Mean and intra-seasonal variability simulated by NCEP Climate Forecast System model (version 2.0) during boreal winter: Impact of horizontal resolution

This study demonstrates the fidelity of Climate Forecast System version 2 (CFSv2) in three horizontal resolutions: T62, T126 and T382, during boreal winter. As the Madden-Julian oscillation (MJO) is the major mode of variability during boreal winter, the emphasis of the study is on the fidelity of the models in capturing the MJO variability. CFSv2 shows moderate skill in simulating the intra-seasonal oscillation and the skill is sensitive to the resolution of the model.
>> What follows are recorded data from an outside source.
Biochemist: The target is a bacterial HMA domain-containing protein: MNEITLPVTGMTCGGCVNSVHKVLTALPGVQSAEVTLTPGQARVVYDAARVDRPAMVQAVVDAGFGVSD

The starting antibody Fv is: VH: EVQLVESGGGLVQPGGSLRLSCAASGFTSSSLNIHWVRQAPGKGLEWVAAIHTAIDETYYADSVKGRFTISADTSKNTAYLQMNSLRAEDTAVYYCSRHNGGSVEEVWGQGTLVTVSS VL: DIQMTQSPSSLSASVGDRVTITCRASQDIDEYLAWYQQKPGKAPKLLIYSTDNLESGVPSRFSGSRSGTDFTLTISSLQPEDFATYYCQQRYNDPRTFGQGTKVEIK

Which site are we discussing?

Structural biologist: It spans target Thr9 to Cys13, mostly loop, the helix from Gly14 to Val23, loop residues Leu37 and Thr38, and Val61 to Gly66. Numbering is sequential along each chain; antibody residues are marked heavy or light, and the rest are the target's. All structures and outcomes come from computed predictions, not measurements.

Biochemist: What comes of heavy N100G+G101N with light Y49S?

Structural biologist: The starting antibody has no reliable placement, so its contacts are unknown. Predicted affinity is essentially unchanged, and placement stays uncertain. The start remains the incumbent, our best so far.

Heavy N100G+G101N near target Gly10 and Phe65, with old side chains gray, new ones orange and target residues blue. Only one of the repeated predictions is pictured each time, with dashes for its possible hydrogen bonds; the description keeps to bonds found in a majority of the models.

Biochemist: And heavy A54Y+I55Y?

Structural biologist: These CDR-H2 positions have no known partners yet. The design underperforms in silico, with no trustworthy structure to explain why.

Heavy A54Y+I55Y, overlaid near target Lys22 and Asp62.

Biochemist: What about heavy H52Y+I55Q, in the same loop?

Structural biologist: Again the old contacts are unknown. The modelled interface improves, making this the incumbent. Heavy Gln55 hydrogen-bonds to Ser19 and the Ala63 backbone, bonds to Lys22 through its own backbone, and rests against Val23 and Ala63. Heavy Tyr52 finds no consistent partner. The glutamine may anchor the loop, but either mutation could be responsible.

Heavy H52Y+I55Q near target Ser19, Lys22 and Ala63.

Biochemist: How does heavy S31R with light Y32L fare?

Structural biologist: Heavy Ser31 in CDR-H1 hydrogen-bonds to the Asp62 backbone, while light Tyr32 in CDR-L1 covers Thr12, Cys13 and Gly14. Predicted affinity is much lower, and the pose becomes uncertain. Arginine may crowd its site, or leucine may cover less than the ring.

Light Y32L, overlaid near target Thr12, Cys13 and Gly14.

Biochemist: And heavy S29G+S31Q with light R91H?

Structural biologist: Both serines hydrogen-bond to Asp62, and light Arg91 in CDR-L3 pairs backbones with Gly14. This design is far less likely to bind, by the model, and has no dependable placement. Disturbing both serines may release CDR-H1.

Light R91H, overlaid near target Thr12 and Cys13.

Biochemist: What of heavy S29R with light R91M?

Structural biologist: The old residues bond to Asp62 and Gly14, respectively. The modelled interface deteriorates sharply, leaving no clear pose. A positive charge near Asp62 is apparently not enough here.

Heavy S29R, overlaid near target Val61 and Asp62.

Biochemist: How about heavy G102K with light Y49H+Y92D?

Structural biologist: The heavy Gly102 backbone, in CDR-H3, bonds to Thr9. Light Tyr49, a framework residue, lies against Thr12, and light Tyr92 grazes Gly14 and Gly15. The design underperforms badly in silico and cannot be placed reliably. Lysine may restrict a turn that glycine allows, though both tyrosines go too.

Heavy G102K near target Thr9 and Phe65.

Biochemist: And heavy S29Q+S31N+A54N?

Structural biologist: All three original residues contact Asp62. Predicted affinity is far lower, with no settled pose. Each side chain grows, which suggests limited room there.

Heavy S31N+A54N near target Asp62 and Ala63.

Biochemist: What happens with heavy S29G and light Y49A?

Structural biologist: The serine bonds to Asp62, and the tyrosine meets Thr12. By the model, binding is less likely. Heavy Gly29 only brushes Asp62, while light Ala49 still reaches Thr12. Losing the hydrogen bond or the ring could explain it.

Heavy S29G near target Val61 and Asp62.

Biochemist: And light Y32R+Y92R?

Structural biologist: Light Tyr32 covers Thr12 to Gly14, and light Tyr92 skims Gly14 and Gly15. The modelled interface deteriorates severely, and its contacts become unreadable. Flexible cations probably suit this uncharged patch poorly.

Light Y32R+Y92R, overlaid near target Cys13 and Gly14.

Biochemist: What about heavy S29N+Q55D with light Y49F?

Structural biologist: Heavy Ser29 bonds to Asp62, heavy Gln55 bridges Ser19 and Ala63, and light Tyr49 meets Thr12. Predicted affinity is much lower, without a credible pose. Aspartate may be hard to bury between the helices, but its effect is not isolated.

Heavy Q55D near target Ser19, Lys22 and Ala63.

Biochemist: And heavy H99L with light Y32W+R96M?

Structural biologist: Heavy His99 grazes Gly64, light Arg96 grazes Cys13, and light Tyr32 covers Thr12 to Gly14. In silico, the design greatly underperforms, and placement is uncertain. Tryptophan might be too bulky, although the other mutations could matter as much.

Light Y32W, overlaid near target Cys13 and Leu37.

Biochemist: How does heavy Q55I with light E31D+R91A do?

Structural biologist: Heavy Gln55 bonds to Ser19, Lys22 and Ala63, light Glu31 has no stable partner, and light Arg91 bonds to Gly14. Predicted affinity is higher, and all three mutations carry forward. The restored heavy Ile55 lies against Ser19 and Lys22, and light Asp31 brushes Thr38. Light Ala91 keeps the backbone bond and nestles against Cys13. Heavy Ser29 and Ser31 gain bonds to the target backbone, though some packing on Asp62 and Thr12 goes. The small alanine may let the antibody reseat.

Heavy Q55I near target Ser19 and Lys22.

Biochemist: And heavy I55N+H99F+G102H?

Boreal winter mean precipitation shows the tendency of the model to overdo the double Intertropical Convergence Zone (ITCZ) that increases with resolution. Twenty to hundred days band-pass-filtered rainfall variances also indicate that the dominant variances are overestimated with increase in resolution. The characteristic eastwards propagation is not captured by the model at all the resolutions. In an attempt to understand the limitation of the model, composites of specific humidity are analysed which show that the model's moisture profile is rather better represented at lower resolution than the higher ones. Analyses of relative humidity profile as a function of rainfall rates show that all the model resolutions fail to reproduce the lower-level moistening prior to deep convection. Observational studies have shown shallow convection to be responsible for this low-level moistening. Furthermore, analysis of mean stratiform rainfall indicates that spectrum of rainfall variability is not simulated by the model and increasing the resolution could not improve the cloud processes. This study therefore indicates that the fundamental moist convective processes do not improve in the model and neither its bias in capturing the intra-seasonal variability vis-a-vis MJO through increasing resolution. This can therefore be a basis for improving the moist convective processes with emphasis on the improvement of the shallow convection within boundary layer and also for the inclusion of scale dependencies in parameterized processes.